By Pam Martens and Russ Martens: June 2, 2017
The unthinkable is happening so fast to America that there is a serious, growing threat that U.S. citizens are becoming desensitized to the chilling reality of our nation’s precipitous decline in respect and credibility around the world. The reflex action is to either deny it’s happening or pull the covers over one’s head.
Two weeks before President Donald Trump announced the U.S. withdrawal from the Paris Climate Accord, Der Spiegel, one of the most influential and widely read news magazines in Europe, published a breathtaking assessment of the sitting President of the United States. Written by its Executive Editor, Klaus Brinkbäumer, the editorial was brutal and came from a publication known for its investigative acumen. Brinkbäumer made the following observations:
“Donald Trump has transformed the United States into a laughing stock and he is a danger to the world.
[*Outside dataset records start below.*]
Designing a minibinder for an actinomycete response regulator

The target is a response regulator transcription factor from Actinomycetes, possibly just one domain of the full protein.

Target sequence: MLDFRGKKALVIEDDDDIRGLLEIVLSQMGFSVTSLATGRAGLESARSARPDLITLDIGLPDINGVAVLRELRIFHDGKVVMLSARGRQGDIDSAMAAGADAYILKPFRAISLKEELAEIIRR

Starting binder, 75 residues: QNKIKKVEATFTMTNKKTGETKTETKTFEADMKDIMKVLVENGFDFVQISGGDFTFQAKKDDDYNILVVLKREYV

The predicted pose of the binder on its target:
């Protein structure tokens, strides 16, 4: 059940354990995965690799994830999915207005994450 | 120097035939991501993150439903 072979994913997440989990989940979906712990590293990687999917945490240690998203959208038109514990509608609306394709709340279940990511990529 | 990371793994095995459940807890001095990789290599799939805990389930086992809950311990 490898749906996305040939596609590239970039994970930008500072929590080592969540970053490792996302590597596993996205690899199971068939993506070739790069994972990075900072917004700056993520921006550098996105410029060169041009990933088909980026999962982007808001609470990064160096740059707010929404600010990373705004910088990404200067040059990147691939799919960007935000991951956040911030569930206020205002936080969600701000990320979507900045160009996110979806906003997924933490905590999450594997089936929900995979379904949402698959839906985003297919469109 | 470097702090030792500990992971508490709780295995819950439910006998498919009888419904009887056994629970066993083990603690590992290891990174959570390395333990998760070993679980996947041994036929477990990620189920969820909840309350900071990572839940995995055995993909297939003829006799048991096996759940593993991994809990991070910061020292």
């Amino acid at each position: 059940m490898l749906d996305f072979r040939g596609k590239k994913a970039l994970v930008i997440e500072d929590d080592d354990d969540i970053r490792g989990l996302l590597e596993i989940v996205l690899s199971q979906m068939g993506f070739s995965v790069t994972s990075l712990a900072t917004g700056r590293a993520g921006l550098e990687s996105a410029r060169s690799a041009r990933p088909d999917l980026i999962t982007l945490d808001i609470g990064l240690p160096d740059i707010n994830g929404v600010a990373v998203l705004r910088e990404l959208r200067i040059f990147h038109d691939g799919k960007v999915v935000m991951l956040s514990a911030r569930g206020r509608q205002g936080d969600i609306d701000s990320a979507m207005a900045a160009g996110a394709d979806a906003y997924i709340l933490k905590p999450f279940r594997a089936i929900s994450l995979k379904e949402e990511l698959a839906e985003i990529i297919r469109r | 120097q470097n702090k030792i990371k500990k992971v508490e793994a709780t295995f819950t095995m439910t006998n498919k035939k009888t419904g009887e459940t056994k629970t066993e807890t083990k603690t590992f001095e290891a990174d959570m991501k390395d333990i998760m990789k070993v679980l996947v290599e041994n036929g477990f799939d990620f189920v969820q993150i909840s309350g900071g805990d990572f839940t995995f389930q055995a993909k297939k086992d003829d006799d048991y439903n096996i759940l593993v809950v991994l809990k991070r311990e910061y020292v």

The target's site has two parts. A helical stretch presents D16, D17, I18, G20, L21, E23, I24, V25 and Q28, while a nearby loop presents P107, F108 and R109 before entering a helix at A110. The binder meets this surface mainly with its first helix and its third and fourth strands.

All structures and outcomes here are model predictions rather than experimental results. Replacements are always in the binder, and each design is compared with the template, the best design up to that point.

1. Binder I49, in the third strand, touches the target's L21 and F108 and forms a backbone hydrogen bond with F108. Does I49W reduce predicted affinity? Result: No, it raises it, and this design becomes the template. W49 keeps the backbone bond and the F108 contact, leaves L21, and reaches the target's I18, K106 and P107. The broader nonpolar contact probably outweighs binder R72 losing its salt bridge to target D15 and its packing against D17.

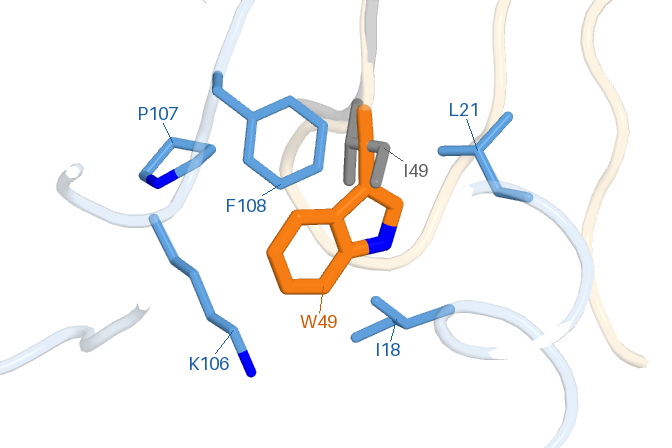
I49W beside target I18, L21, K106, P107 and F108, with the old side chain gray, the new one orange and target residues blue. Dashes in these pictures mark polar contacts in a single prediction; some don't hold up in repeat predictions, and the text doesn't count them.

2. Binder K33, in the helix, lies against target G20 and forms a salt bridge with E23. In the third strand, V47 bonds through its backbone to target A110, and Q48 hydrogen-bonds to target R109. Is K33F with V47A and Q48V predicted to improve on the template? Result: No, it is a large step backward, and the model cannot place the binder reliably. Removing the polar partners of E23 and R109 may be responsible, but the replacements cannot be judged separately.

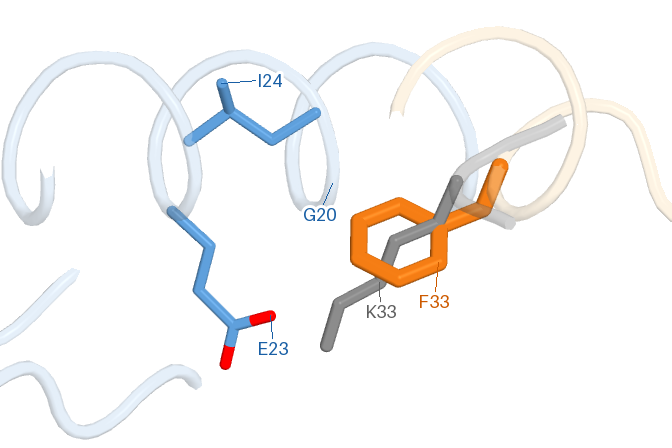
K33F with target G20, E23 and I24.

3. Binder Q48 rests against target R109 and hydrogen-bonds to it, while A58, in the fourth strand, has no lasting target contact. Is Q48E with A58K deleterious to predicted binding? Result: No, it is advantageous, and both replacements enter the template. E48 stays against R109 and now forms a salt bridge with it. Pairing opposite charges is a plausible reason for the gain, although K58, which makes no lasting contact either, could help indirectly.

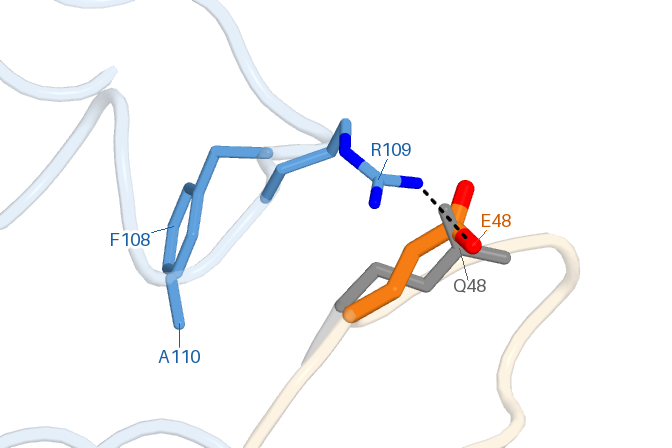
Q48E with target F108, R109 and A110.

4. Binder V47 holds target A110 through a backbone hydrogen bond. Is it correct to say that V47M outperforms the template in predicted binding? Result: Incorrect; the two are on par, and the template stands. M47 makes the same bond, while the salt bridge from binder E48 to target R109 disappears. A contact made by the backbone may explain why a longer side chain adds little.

He must be removed from the White House before things get even worse…
“Donald Trump is not fit to be president of the United States. He does not possess the requisite intellect and does not understand the significance of the office he holds nor the tasks associated with it. He doesn’t read. He doesn’t bother to peruse important files and intelligence reports and knows little about the issues that he has identified as his priorities. His decisions are capricious and they are delivered in the form of tyrannical decrees…
“Crises, including those in Syria and Libya, are escalating, but no longer being discussed. And who should they be discussed with? Phone calls and emails to the U.S. State Department go unanswered. Nothing is regulated, nothing is stable and the trans-Atlantic relationship hardly exists anymore…”
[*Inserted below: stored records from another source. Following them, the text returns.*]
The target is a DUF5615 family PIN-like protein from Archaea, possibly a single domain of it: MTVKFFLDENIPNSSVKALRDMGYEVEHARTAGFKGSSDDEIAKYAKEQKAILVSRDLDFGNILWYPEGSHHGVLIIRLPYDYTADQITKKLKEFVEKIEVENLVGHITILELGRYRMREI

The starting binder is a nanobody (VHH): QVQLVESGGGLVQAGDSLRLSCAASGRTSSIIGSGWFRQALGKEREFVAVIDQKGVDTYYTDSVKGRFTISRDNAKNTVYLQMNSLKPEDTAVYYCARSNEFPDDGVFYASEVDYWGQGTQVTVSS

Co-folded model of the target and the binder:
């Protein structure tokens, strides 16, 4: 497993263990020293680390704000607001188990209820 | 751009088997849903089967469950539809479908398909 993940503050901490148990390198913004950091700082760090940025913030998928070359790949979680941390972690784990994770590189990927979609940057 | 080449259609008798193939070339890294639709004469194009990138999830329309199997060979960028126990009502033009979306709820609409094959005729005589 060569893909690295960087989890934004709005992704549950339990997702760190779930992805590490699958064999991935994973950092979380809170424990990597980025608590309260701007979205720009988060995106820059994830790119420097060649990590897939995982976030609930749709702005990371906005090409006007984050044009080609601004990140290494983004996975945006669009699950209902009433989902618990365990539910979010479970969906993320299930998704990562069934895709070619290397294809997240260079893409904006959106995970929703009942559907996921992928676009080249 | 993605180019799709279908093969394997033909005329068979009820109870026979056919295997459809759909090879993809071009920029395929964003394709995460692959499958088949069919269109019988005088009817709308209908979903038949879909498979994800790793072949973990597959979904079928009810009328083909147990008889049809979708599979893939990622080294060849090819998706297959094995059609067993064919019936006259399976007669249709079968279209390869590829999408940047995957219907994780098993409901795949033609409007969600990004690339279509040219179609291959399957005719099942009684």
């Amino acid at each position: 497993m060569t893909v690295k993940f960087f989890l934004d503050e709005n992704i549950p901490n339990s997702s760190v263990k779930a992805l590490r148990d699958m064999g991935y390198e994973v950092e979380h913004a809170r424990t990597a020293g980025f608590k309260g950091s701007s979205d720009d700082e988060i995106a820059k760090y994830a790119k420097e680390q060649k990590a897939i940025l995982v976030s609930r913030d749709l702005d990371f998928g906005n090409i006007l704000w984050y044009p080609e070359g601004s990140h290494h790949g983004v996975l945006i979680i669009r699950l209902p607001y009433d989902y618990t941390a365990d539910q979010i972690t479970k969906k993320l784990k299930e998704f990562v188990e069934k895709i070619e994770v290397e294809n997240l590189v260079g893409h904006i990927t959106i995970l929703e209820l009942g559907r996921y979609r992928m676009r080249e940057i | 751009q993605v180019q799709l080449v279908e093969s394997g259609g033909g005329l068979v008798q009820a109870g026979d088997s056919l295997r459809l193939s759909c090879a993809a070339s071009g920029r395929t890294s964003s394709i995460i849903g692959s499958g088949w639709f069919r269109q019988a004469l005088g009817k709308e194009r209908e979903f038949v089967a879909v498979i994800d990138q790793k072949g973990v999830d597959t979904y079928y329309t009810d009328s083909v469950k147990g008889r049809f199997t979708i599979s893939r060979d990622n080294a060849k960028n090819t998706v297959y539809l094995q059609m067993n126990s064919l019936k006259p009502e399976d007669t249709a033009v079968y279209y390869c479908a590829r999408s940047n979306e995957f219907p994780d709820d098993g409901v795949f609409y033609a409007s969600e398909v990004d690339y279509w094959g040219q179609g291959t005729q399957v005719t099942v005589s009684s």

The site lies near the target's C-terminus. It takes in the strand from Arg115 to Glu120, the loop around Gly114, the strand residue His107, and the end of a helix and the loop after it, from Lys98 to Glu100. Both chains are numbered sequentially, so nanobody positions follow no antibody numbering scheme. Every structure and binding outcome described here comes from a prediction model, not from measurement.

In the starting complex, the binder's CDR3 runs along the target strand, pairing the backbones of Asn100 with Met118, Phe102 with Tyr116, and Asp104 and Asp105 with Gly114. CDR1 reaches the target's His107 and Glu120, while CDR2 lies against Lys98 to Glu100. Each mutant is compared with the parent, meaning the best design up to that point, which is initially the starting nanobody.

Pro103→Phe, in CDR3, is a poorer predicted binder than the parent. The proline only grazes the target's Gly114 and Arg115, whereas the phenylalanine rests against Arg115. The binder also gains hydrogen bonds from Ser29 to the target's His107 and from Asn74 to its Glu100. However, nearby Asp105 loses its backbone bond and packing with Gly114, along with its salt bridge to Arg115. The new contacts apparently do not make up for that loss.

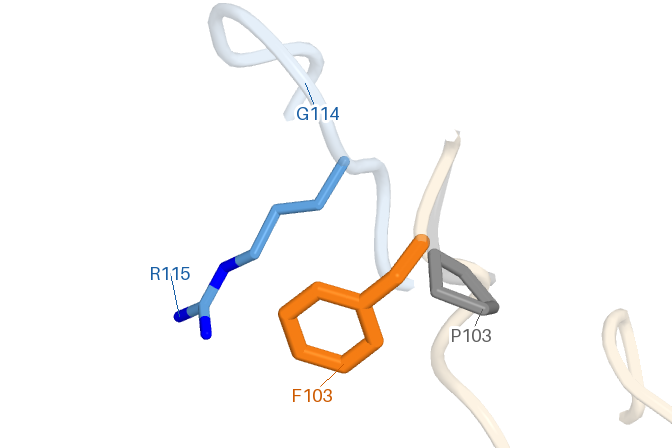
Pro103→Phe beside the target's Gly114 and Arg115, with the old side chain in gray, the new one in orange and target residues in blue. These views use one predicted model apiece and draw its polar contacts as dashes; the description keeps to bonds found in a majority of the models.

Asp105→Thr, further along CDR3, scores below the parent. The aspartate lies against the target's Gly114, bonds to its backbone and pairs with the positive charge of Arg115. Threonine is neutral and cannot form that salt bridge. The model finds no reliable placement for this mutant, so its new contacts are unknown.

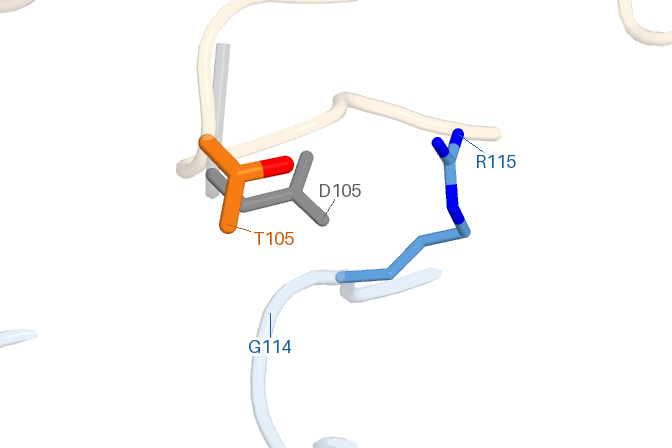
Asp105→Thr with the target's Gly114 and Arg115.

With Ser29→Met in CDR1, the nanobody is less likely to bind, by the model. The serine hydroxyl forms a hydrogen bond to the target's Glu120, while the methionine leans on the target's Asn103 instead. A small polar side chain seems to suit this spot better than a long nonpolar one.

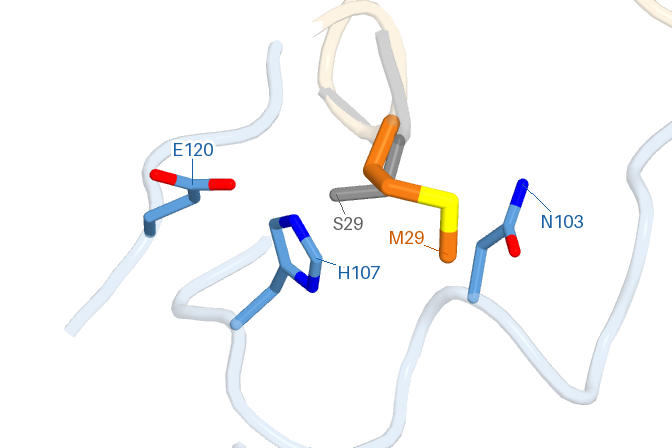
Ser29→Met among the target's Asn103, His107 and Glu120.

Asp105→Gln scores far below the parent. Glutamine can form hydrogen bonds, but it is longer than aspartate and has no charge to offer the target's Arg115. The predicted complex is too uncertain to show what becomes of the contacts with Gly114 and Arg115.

You may not agree with the harshness of this assessment, but it matters that a widely circulated and respected news magazine holds this view of America’s sitting President. Days later, the Chancellor of Germany, Angela Merkel, reinforced the growing isolation of America in a speech with the comment that after spending a few days with President Trump, Europe “really must take our fate into our own hands.”
It’s also critical to consider the backdrop under which the President of the United States withdrew from the Paris Climate Accord yesterday – invoking more ridicule on the front pages of foreign and domestic newspapers and rebukes from the heads of some of the most famous corporate brands in America.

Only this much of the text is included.